The reduction will impact mostly salaried workers, said Sikorsky Communications Director Paul Jackson.
"It's essentially to adjust our overall cost structure," said Jackson. He noted that the number of employees was no longer commensurate with company needs, largely due to international and domestic developments, including lower demand expected for the kinds of products and services Sikorsky offers.
"We have very tight global economics that impact our commercial business," said Jackson. In addition, "there's declining defense spending. Essentially, we have to adjust our overall workforce."
The announcement follows two other job reductions. The company announced in September it would cut three percent of its workforce, 567 jobs in all, with 419 jobs lost in Connecticut. The majority of those cuts will affect union workers in Stratford, who are still negotiating with management over which workers will be eligible for a voluntary separation package. In June, Sikorsky announced a 386-worker layoff.
Nearly half of Sikorsky's 18,000 workers are based in Connecticut.
"We had too many people," says Jackson, explaining that Sikorsky is readjusting after a significant increase in the number of employees several years ago.
"We're coming off a really big ramp-up," he said. "For the past five years, I'd say, our sales have doubled and we increased the number of our employees by 56 percent. So we had a lot of people working here."
The company is offering a voluntary severance package to workers age 55 and older with at least 10 years of service. Those interested in accepting the voluntary layoff have until Dec. 5 to submit a letter of intent, with the company setting Jan. 6 as the final day for agreements to be signed.

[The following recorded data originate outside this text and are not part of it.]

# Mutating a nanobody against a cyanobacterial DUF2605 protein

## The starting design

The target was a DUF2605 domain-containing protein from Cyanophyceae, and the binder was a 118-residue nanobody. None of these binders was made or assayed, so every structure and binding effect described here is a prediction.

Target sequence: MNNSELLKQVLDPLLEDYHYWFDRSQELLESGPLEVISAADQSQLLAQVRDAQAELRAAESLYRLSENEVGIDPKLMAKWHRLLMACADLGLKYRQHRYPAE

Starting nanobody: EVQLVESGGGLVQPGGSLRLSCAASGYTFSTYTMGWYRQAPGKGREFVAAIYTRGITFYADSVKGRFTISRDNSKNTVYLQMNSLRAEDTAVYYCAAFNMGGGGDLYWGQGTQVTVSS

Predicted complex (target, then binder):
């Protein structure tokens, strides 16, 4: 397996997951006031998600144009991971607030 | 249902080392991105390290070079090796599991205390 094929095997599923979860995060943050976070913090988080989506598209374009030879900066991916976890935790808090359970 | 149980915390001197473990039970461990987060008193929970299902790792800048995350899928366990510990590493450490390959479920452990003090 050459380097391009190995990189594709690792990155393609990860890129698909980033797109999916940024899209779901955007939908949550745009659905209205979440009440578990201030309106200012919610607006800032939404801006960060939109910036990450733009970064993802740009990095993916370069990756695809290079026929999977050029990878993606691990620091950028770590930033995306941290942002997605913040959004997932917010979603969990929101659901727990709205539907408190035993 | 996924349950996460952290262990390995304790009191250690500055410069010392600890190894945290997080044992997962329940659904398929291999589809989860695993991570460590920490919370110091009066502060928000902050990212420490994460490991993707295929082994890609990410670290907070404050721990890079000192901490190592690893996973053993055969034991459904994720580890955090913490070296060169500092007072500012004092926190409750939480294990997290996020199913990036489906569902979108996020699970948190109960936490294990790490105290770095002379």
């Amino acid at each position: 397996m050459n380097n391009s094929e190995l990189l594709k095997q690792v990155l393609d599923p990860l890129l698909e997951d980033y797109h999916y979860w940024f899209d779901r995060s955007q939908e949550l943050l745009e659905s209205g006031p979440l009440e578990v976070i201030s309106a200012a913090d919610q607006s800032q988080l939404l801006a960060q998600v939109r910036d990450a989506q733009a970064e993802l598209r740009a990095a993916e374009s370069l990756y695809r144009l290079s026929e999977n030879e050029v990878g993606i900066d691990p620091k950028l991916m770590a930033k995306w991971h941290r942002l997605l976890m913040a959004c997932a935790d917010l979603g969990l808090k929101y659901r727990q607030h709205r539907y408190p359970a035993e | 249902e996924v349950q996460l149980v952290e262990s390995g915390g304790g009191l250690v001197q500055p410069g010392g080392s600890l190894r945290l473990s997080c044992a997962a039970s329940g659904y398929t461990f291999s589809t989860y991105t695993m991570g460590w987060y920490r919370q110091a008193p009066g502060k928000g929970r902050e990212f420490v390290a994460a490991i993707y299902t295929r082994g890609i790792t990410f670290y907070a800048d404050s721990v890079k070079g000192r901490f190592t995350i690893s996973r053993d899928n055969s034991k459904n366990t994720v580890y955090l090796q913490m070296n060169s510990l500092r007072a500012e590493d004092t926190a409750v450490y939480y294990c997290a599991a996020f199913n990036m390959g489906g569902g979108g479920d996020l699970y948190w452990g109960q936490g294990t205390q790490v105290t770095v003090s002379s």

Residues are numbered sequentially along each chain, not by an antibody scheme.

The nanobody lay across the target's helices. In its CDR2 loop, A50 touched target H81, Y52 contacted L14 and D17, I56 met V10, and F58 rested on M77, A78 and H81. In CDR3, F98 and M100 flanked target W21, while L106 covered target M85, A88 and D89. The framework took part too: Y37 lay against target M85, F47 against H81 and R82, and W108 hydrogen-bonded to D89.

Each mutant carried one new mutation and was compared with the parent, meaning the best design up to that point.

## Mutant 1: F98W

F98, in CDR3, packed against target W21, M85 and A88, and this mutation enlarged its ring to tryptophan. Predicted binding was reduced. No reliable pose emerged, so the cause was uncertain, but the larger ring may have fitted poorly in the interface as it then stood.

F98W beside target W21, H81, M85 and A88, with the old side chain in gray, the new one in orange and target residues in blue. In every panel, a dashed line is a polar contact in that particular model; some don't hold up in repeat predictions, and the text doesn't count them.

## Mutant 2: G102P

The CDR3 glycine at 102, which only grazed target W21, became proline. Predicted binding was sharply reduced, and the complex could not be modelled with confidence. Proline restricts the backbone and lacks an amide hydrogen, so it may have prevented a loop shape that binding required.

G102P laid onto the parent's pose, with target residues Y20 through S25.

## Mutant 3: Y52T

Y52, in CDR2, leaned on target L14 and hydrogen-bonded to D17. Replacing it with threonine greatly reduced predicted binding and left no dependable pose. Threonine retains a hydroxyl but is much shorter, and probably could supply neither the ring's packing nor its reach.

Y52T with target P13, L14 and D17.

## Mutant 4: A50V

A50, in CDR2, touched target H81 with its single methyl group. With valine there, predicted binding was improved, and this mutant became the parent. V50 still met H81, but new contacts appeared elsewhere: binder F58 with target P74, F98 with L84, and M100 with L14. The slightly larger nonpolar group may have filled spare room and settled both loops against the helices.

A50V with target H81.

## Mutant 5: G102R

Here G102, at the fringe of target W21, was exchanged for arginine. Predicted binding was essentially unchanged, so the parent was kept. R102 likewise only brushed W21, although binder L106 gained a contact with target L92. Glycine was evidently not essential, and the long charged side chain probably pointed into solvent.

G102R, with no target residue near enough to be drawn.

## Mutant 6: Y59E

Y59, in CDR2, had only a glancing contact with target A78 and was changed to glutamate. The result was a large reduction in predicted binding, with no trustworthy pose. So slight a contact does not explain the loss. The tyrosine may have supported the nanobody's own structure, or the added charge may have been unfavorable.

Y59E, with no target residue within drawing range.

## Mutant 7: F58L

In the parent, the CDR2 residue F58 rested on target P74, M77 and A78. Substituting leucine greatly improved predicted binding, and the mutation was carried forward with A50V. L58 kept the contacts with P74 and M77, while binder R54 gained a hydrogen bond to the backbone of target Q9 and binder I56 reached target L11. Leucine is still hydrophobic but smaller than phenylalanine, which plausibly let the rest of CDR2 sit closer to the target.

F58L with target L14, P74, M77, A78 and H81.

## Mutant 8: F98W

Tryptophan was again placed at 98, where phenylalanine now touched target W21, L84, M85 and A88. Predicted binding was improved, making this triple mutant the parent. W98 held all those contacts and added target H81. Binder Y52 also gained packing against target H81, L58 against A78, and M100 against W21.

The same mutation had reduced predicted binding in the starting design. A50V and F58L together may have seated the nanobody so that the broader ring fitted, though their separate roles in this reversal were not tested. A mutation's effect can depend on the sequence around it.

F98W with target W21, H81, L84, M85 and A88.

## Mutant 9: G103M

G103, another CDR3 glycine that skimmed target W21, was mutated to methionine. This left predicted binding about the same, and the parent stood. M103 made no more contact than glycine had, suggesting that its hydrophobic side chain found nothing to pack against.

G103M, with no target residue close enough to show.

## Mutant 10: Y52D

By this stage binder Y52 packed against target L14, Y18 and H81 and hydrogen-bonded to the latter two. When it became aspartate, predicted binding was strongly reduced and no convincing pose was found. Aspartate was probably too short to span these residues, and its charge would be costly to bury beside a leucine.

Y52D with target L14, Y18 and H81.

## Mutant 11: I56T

Sikorsky would then have a better idea of any further job cuts that would be needed, said Jackson.
Through the first nine months of 2011, Sikorsky made $5.2 billion in operating profits, according to its parent company, United Technologies Corp., largely due to U.S. defense contracts. The company is also facing government scrutiny over its billing practices, according to a U.S. Securities and Exchange Commission filing, and is fighting a $90 million dispute with the Army related to alleged overcharges from 1999 to 2006.
However, business-activity projections for the next two years are cause for concern, says Jackson. He doesn't expect Sikorsky to reinstate laid-off workers during that time.
"The outlook is for 2012 and 2013 to be challenging years," he says. "After that we'll reassess. Hopefully, things will turn around.”